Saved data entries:
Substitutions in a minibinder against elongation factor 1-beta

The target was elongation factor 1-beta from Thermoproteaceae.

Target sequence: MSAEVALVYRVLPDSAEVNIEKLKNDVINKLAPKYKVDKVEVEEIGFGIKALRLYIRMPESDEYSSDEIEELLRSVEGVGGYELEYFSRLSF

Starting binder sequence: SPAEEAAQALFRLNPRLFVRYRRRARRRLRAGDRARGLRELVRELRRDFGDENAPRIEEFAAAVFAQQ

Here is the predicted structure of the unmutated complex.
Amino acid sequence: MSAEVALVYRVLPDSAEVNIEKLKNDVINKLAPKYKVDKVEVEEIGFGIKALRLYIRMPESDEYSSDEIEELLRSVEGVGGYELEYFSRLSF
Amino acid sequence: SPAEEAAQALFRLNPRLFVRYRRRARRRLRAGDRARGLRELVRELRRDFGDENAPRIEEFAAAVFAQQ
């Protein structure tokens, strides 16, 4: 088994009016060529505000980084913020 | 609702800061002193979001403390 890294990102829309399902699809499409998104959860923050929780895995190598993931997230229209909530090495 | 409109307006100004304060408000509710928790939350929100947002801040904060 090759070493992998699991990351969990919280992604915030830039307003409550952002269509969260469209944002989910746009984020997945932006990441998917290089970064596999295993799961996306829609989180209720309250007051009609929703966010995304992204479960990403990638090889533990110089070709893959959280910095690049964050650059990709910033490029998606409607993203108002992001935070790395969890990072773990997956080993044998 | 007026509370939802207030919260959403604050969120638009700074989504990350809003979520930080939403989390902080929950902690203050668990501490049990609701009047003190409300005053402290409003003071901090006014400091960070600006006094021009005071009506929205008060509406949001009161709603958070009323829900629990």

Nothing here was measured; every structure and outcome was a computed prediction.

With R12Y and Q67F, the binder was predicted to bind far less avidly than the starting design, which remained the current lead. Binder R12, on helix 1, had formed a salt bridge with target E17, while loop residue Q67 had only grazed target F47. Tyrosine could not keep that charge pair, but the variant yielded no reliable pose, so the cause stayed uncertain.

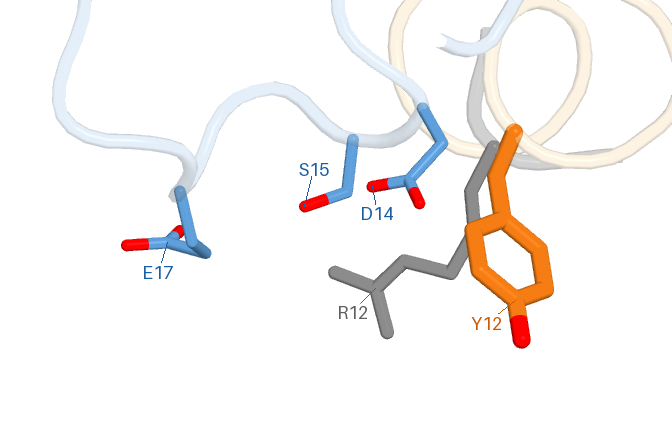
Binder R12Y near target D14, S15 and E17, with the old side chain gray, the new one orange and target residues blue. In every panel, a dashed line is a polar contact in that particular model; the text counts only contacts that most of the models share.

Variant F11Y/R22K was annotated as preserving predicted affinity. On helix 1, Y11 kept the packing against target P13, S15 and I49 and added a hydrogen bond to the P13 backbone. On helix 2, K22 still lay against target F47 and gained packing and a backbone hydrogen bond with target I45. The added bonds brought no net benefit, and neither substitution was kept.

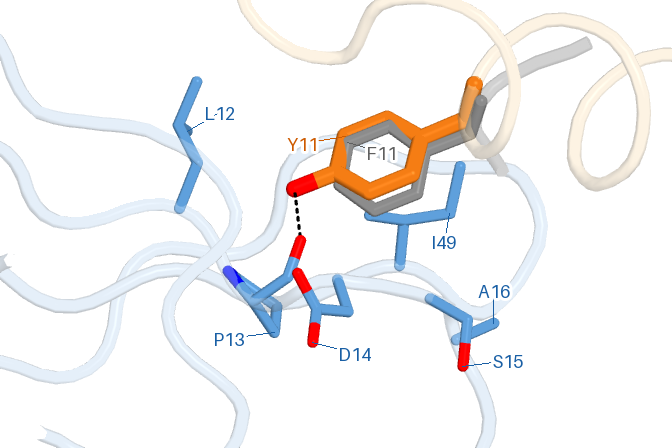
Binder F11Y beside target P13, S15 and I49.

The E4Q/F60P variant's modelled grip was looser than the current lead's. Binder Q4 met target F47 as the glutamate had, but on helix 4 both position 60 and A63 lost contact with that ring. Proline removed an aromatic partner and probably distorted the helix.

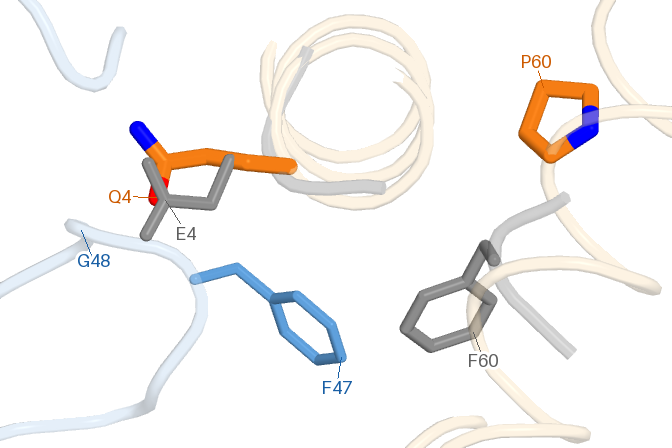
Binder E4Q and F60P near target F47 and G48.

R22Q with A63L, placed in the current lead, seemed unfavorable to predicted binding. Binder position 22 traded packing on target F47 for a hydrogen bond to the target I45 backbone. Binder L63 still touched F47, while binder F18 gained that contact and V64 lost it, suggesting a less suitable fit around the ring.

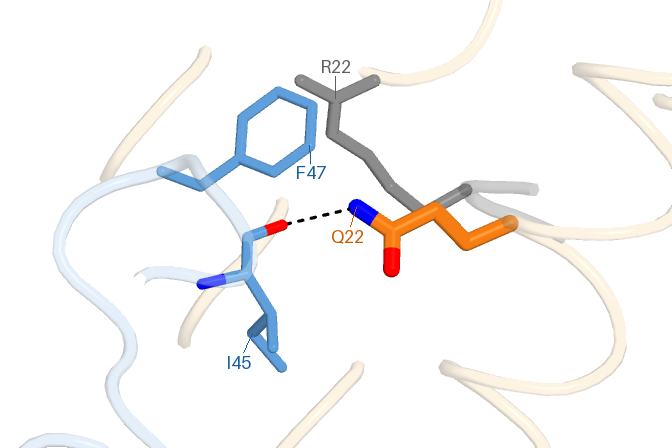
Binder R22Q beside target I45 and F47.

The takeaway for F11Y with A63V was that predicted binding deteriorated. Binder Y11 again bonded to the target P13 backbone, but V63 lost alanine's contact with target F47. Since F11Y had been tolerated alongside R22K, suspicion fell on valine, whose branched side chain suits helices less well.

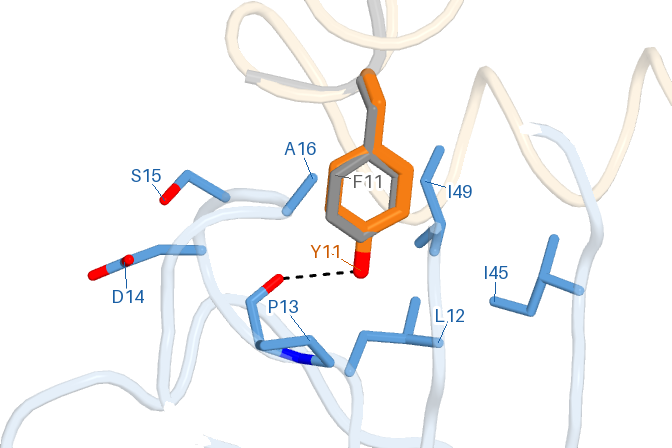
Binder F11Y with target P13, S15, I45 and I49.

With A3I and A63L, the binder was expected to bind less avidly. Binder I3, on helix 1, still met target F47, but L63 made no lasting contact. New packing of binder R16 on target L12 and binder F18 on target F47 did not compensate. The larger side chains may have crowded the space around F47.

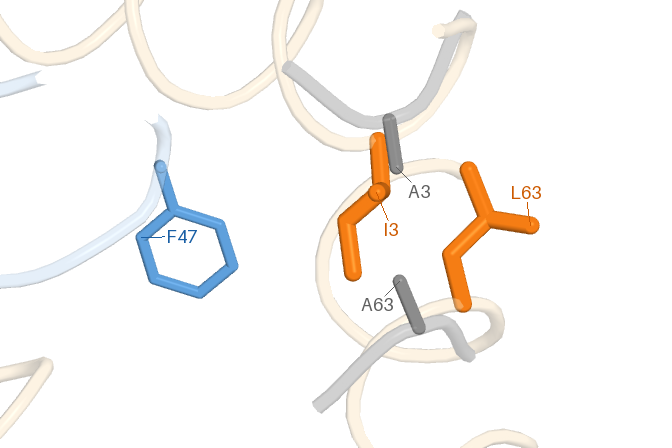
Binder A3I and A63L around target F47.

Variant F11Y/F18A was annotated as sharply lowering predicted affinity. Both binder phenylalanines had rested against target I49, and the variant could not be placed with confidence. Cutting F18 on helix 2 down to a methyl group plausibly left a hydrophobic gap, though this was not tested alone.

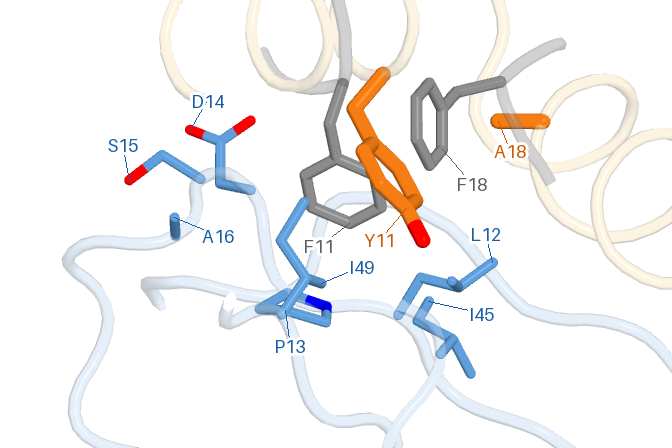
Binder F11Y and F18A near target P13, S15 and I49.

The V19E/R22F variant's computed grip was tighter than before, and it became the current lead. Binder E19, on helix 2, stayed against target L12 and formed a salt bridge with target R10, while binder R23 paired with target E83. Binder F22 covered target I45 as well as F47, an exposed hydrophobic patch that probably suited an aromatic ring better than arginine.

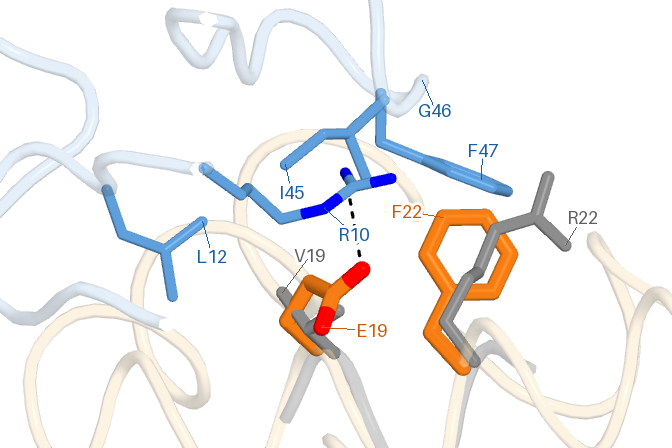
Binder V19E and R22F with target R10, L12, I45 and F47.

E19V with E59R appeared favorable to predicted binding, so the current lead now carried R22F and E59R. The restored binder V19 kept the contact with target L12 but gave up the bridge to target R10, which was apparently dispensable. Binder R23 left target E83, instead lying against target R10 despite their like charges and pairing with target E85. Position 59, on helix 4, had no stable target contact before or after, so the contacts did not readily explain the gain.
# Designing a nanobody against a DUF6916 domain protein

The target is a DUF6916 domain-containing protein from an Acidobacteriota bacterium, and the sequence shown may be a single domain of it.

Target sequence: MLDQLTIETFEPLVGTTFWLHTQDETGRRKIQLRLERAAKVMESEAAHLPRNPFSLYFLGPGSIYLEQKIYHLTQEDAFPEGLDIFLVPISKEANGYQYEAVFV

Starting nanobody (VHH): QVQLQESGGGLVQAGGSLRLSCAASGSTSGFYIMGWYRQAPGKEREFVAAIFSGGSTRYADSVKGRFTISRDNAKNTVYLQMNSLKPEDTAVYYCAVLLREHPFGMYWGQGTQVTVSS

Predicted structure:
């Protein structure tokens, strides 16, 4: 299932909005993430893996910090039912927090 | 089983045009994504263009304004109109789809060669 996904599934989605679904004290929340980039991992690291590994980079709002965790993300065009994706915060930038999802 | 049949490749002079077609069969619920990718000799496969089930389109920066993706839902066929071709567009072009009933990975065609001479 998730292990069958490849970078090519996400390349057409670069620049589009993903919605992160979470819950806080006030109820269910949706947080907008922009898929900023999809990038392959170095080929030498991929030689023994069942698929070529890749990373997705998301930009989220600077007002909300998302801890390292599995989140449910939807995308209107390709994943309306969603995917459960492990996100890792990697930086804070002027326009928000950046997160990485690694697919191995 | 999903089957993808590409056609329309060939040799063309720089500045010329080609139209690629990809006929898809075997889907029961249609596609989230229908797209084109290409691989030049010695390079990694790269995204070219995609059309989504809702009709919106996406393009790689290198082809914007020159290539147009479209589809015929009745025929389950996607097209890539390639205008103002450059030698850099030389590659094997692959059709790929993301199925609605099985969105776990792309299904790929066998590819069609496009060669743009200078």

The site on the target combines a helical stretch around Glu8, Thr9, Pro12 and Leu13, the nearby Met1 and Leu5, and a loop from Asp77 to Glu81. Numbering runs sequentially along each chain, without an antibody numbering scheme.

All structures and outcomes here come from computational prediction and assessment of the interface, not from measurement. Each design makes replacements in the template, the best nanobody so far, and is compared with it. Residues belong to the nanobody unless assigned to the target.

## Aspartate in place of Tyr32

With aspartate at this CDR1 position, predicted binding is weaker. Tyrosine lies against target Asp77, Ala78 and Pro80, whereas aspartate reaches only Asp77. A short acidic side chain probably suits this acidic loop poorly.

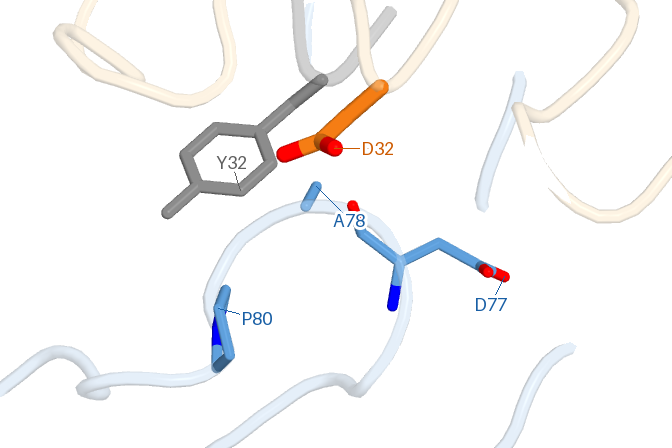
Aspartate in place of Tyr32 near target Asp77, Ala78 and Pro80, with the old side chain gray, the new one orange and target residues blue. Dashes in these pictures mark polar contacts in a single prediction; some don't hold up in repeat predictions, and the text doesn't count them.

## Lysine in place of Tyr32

• What you are asked to do: Look through the data above for the word "every". Report each line where it occurs.

• Solution to this exercise:
Nothing here was measured; every structure and outcome was a computed prediction.
Binder R12Y near target D14, S15 and E17, with the old side chain gray, the new one orange and target residues blue. In every panel, a dashed line is a polar contact in that particular model; the text counts only contacts that most of the models share.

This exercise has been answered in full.